The Centers for Medicare and Medicaid Services (CMS) is moving ahead with efforts to get the Affordable Care Act risk-adjustment program moving again.
CMS today published a draft emergency patch regulation, for 2018 program operations, in the Federal Register.
A federal court in New Mexico has blocked risk-adjustment program operations, due to concerns about the risk-adjustment methods CMS has established for coverage years 2014 through 2018.
CMS officials say the new draft regulations could affect about $4.8 billion in 2018 ACA risk-adjustment program payments.
Program managers are supposed to try to even out health risk for individual major medical business that generated a total of about $75 billion in premium revenue in 2017.
CMS, an arm of the U.S. Department of Health and Human Services, is already using another set of emergency final regulations to keep the current risk-adjustment procedures in place for 2017, and to collect and pay out risk-adjustment cash for the 2017 plan year.

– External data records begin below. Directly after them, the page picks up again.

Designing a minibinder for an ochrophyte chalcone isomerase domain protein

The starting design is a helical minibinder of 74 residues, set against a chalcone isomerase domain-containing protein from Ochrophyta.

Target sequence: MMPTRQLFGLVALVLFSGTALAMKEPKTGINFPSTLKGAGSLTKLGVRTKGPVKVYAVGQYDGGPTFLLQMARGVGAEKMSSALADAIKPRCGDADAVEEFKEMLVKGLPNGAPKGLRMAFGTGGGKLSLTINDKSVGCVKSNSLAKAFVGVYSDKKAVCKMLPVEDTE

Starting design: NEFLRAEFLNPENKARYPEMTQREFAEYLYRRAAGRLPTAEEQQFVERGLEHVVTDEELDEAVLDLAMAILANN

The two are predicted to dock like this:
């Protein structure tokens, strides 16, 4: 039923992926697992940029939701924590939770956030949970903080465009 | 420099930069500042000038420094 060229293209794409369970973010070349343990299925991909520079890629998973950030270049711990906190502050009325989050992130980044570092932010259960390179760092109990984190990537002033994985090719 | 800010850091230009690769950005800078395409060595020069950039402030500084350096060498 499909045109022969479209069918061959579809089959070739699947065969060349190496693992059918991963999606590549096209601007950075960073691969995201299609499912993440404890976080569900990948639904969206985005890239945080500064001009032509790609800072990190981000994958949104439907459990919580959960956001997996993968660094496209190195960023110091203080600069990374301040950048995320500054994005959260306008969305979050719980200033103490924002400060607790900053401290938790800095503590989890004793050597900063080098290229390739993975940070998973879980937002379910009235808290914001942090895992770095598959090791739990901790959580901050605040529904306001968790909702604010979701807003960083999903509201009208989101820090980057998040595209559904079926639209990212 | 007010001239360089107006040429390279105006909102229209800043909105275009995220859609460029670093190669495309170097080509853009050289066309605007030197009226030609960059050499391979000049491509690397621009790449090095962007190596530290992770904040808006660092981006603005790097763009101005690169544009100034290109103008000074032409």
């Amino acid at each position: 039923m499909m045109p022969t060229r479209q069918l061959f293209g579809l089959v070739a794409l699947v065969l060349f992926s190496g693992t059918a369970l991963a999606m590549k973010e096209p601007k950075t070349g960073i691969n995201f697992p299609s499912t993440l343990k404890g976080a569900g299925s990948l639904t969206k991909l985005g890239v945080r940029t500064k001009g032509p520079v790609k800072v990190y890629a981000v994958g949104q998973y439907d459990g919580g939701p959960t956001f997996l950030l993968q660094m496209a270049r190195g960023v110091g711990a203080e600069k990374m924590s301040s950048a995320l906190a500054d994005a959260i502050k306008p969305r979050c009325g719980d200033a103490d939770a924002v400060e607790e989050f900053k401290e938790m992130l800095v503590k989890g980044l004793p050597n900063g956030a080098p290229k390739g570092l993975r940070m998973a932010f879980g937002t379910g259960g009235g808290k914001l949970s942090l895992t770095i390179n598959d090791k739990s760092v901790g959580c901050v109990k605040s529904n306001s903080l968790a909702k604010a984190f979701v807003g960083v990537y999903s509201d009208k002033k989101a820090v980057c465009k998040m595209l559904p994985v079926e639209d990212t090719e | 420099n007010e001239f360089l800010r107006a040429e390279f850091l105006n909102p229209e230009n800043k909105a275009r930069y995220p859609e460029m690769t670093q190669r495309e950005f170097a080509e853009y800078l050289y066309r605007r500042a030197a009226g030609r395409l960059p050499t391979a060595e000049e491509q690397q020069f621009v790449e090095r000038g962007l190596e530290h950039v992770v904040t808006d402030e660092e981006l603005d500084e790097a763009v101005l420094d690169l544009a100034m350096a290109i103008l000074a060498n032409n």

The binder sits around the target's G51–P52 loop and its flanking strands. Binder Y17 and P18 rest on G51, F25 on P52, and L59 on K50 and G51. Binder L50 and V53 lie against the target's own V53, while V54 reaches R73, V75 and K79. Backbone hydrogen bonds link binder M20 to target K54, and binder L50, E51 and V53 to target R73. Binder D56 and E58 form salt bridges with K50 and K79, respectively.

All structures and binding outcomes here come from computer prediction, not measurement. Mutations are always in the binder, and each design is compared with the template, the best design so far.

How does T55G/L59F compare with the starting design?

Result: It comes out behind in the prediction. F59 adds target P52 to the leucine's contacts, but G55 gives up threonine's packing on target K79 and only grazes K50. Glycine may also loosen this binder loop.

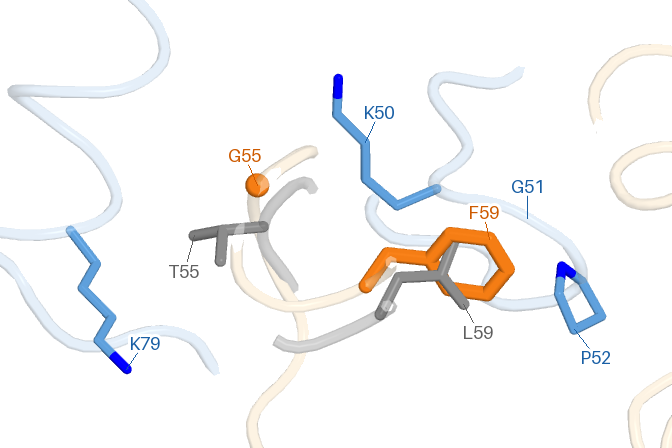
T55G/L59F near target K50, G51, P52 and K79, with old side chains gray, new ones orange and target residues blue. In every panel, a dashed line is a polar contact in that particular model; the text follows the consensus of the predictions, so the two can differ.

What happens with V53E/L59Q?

The new draft regulations would keep the current procedures in place for the 2018 plan year.
The Background
The ACA risk-adjustment program is supposed to use cash from issuers of individual and small-group major medical coverage with relatively low-risk enrollees to compensate the individual and small-group issuers that end up with the higher-risk enrollees.
Program managers now use a formula that bases payments partly on statewide average health coverage premiums, rather than an issuer's own premiums.
What New Mexico Health Connections Says
New Mexico Health Connections, a small, nonprofit health insurer, has argued — with broad support from other smaller, newer health insurers — that the current regulations are unfair to newer insurers, which tend to have less information about their enrollees than more established enrollees, and to insurers with premiums that are lower than the state average.
"The district court reasoned that HHS had not adequately explained its decision to adopt a methodology that used statewide average premum as the cost-scaling factor," CMS officials write in the official introduction to the draft regulations. "The district court otherwise rejected New Mexico Health Connections' arguments."